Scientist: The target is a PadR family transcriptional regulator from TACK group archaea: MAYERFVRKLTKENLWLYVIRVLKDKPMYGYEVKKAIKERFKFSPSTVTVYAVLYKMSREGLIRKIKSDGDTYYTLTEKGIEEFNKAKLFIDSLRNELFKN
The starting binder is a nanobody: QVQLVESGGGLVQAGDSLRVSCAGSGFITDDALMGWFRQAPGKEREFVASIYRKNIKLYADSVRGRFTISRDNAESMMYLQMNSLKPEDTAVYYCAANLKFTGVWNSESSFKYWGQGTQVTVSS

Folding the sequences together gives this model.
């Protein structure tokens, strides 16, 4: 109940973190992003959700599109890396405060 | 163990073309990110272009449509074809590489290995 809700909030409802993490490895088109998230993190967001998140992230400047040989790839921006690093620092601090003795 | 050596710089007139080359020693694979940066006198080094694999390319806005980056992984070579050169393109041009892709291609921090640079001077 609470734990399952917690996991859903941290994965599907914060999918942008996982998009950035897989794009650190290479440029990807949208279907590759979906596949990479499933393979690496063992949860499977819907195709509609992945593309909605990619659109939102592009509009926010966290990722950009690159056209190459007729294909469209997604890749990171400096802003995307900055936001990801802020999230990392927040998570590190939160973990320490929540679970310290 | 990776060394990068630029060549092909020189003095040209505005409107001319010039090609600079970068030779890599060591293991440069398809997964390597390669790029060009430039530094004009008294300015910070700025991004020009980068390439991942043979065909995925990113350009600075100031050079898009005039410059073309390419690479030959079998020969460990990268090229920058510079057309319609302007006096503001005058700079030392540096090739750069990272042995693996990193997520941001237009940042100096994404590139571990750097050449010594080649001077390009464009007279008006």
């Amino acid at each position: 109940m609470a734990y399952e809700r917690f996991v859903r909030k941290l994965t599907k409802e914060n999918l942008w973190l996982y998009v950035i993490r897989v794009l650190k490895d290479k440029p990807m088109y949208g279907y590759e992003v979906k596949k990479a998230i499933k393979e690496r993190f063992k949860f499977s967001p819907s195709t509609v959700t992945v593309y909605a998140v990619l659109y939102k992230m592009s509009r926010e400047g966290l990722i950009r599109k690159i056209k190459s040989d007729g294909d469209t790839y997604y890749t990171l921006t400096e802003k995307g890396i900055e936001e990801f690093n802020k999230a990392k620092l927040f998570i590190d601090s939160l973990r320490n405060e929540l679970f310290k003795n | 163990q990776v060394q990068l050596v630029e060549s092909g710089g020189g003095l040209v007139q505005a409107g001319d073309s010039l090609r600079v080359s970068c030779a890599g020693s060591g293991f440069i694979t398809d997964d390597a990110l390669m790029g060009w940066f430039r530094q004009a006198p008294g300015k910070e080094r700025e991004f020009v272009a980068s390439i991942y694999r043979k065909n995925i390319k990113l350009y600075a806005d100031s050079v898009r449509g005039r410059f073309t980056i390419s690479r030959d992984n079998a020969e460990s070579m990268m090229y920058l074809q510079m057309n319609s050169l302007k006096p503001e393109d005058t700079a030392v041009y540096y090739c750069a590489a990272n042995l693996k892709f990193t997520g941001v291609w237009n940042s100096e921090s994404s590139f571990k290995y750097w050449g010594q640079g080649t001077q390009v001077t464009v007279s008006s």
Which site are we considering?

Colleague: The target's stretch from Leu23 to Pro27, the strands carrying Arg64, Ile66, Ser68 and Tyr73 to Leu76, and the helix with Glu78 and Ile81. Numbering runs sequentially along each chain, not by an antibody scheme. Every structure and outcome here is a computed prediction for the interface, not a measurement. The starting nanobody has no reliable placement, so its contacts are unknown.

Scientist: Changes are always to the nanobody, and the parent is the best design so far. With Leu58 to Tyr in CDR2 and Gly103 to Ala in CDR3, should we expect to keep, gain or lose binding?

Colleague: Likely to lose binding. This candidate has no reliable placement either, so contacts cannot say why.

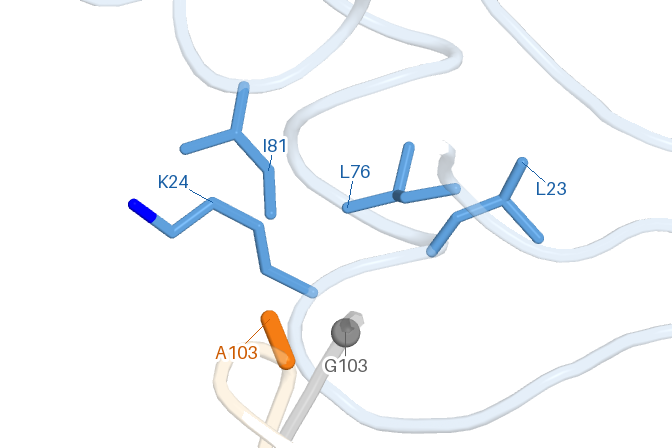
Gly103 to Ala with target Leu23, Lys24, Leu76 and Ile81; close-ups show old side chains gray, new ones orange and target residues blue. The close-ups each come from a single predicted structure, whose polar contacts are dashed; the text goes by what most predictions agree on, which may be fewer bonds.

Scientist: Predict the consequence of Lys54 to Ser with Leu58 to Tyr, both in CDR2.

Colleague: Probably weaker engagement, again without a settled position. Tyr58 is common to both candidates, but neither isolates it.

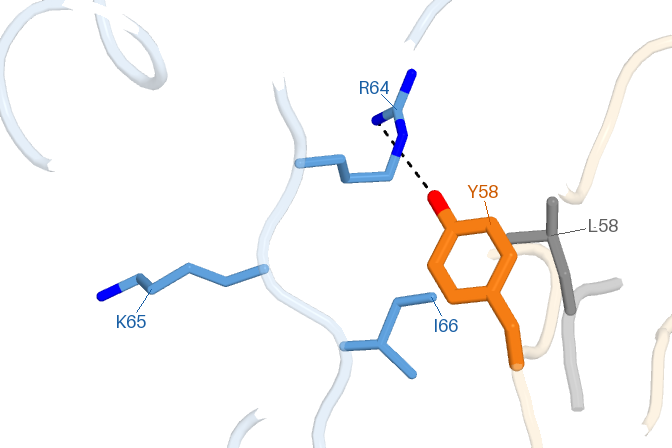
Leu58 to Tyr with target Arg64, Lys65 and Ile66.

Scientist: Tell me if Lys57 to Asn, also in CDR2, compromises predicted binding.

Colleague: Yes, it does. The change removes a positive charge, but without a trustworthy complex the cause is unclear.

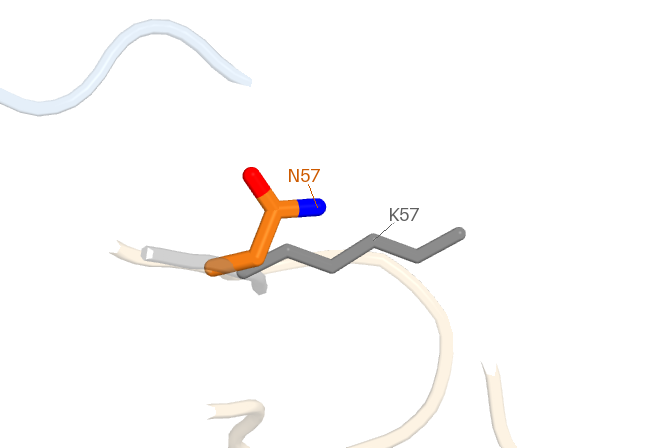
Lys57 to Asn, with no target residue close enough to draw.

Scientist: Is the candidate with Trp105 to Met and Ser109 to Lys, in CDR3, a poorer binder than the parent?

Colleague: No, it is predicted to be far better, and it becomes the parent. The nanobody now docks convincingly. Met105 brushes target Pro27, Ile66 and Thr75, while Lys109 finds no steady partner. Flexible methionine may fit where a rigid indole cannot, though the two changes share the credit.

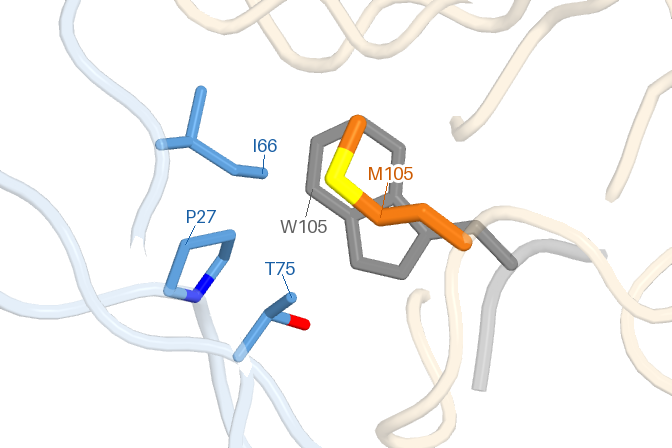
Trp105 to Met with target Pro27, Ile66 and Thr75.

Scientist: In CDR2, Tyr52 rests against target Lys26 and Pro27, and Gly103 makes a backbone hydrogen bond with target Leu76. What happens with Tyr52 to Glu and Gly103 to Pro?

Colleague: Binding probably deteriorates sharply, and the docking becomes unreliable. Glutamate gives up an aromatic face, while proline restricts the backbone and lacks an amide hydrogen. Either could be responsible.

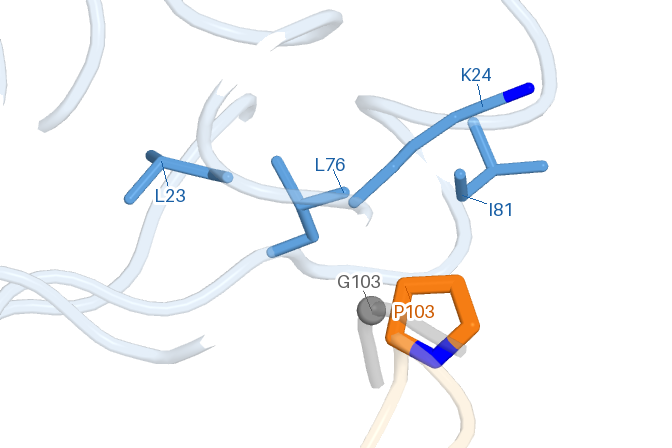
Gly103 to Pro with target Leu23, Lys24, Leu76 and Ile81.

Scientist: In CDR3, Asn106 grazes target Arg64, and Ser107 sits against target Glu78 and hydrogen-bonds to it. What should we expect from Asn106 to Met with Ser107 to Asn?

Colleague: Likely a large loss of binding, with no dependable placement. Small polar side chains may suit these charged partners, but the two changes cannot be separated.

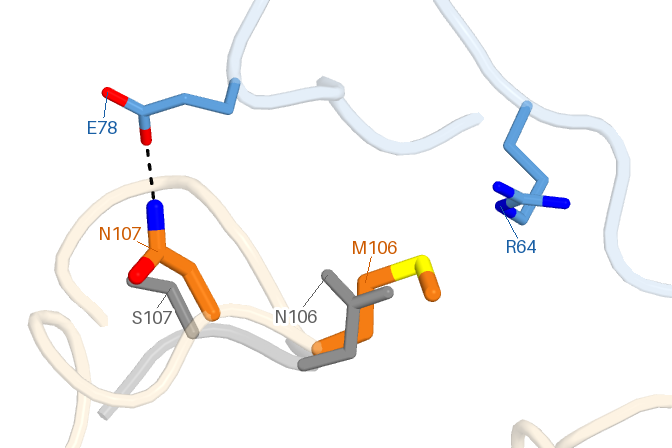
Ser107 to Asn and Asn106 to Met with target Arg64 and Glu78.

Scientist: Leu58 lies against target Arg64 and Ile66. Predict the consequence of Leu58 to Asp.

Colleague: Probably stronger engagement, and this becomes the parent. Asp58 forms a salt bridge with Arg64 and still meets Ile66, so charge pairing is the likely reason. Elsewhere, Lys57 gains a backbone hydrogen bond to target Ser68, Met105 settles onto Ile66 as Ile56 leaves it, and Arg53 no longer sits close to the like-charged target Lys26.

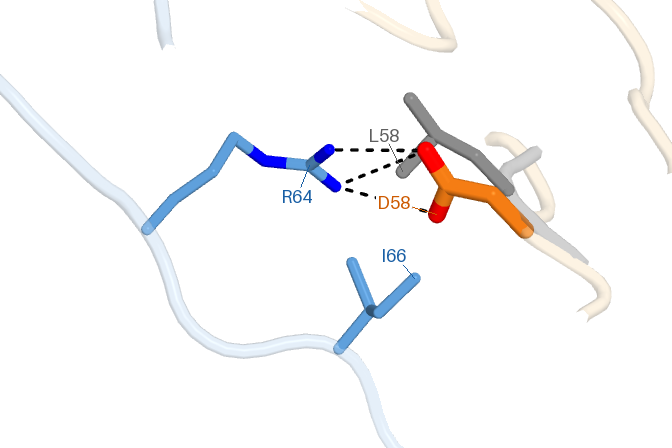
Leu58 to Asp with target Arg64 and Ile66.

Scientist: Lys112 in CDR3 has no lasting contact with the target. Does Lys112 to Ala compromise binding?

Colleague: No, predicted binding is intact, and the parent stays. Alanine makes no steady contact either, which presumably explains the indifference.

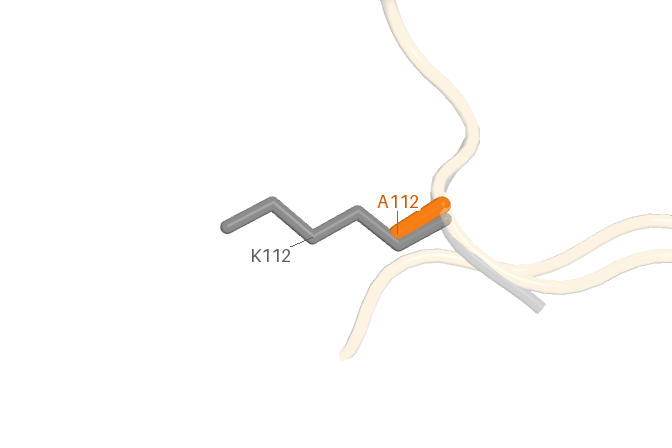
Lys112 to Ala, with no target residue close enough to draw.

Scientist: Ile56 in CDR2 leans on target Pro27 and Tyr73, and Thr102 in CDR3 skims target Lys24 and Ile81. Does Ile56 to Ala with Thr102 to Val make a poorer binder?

*****

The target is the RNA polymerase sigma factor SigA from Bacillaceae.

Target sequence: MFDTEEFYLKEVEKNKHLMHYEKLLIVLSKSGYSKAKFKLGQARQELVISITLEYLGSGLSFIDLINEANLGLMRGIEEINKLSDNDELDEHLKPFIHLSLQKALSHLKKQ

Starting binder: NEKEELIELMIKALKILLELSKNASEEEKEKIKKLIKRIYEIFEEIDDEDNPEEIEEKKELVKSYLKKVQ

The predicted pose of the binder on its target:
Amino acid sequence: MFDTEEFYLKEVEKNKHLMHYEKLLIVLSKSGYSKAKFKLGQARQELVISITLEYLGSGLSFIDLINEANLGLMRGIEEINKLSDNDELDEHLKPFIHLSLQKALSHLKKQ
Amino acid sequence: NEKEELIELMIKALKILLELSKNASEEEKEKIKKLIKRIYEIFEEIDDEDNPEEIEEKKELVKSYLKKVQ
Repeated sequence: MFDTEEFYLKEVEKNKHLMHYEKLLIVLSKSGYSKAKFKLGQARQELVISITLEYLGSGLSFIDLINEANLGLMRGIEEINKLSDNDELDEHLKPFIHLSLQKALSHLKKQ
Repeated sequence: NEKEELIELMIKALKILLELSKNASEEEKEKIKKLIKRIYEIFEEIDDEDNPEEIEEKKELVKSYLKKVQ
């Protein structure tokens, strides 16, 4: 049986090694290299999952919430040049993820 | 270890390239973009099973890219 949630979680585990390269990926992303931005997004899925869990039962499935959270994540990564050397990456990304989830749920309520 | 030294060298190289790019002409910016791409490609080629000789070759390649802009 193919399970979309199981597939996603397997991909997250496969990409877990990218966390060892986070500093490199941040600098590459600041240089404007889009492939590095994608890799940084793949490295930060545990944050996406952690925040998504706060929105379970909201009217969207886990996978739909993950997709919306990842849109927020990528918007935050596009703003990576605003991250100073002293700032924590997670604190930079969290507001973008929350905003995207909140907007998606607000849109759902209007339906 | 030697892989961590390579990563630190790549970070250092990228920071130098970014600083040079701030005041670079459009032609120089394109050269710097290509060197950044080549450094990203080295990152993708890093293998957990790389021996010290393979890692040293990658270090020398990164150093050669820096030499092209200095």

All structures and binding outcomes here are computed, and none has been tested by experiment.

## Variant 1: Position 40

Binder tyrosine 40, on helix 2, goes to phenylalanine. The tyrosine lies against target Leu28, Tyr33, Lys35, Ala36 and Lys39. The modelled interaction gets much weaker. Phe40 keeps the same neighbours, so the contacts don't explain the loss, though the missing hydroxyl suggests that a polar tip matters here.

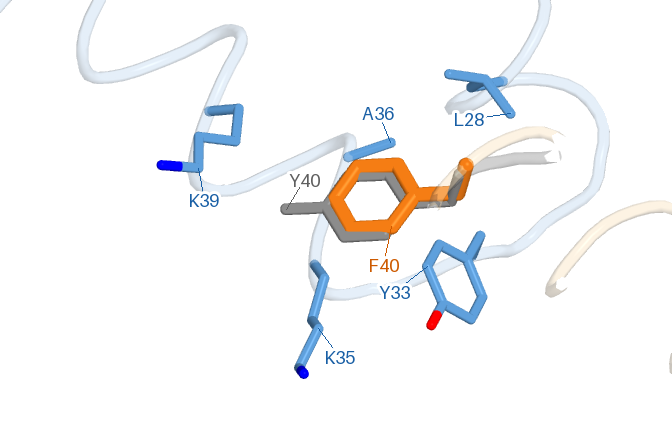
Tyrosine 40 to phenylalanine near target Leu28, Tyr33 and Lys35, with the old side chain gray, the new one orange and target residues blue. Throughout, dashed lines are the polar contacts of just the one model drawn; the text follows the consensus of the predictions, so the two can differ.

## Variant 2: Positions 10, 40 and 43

*****

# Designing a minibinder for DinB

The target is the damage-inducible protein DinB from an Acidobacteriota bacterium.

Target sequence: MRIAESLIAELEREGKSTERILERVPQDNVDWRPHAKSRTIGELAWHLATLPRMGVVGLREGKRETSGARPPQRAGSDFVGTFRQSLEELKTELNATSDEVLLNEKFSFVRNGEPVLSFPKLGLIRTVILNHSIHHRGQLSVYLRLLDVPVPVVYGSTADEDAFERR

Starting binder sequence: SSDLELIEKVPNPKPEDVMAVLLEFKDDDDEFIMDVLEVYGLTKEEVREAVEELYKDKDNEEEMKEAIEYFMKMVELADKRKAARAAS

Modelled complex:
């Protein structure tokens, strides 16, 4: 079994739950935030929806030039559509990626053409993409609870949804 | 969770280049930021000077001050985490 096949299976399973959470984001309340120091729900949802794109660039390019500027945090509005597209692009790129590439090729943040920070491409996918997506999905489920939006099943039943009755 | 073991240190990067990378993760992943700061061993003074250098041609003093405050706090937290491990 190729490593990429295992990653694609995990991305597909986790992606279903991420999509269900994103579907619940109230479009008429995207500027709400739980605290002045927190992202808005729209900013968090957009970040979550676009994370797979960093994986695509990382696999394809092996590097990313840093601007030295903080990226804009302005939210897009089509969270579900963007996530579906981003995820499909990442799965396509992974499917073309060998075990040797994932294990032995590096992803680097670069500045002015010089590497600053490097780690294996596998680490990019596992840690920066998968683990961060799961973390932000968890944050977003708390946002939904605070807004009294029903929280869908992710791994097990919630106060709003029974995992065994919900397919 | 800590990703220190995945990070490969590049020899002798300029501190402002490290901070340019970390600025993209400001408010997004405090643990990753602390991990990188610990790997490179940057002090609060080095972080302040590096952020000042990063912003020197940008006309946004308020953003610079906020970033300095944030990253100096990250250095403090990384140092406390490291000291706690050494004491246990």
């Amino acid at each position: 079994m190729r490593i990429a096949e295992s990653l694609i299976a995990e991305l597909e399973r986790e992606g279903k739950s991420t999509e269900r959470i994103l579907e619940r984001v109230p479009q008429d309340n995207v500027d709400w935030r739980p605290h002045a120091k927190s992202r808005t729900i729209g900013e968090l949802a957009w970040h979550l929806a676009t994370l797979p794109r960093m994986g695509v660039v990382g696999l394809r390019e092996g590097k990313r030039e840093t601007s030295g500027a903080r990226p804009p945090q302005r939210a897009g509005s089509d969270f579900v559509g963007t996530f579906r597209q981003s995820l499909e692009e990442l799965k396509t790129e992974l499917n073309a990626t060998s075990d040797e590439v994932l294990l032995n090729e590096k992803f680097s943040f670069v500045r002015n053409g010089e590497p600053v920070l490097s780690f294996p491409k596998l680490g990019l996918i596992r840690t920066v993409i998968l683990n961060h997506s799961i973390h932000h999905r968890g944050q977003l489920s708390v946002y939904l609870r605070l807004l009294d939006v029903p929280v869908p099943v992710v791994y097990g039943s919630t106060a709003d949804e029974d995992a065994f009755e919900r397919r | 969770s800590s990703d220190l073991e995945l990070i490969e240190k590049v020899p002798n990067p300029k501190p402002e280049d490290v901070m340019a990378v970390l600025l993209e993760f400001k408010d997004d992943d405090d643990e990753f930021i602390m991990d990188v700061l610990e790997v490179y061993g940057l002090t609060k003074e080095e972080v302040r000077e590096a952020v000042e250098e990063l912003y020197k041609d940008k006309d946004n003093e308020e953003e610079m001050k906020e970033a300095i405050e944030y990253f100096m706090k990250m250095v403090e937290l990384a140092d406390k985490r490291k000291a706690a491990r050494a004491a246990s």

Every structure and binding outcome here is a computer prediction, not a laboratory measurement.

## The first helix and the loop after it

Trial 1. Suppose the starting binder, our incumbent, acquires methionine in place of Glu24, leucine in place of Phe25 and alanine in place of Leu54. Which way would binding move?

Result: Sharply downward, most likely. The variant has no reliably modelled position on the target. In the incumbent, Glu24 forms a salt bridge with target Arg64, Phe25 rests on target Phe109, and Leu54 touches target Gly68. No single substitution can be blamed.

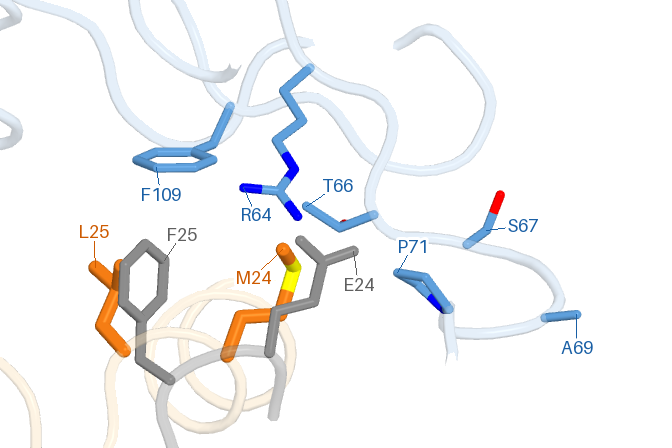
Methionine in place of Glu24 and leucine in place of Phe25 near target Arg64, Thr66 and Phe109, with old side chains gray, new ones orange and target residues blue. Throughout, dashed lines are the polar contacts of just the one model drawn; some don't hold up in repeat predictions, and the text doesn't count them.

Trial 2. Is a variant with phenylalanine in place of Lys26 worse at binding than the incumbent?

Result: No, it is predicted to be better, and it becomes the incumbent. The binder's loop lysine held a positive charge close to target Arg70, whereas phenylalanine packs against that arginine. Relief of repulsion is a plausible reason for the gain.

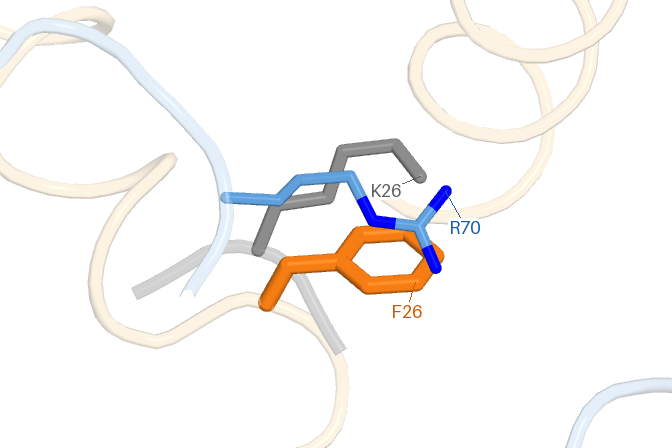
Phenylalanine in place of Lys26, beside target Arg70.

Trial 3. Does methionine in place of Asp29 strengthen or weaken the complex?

*****

» What to work on
Lines that include the word "enough" are to be extracted from the data above.

» Exercise result
Lys57 to Asn, with no target residue close enough to draw.
Lys112 to Ala, with no target residue close enough to draw.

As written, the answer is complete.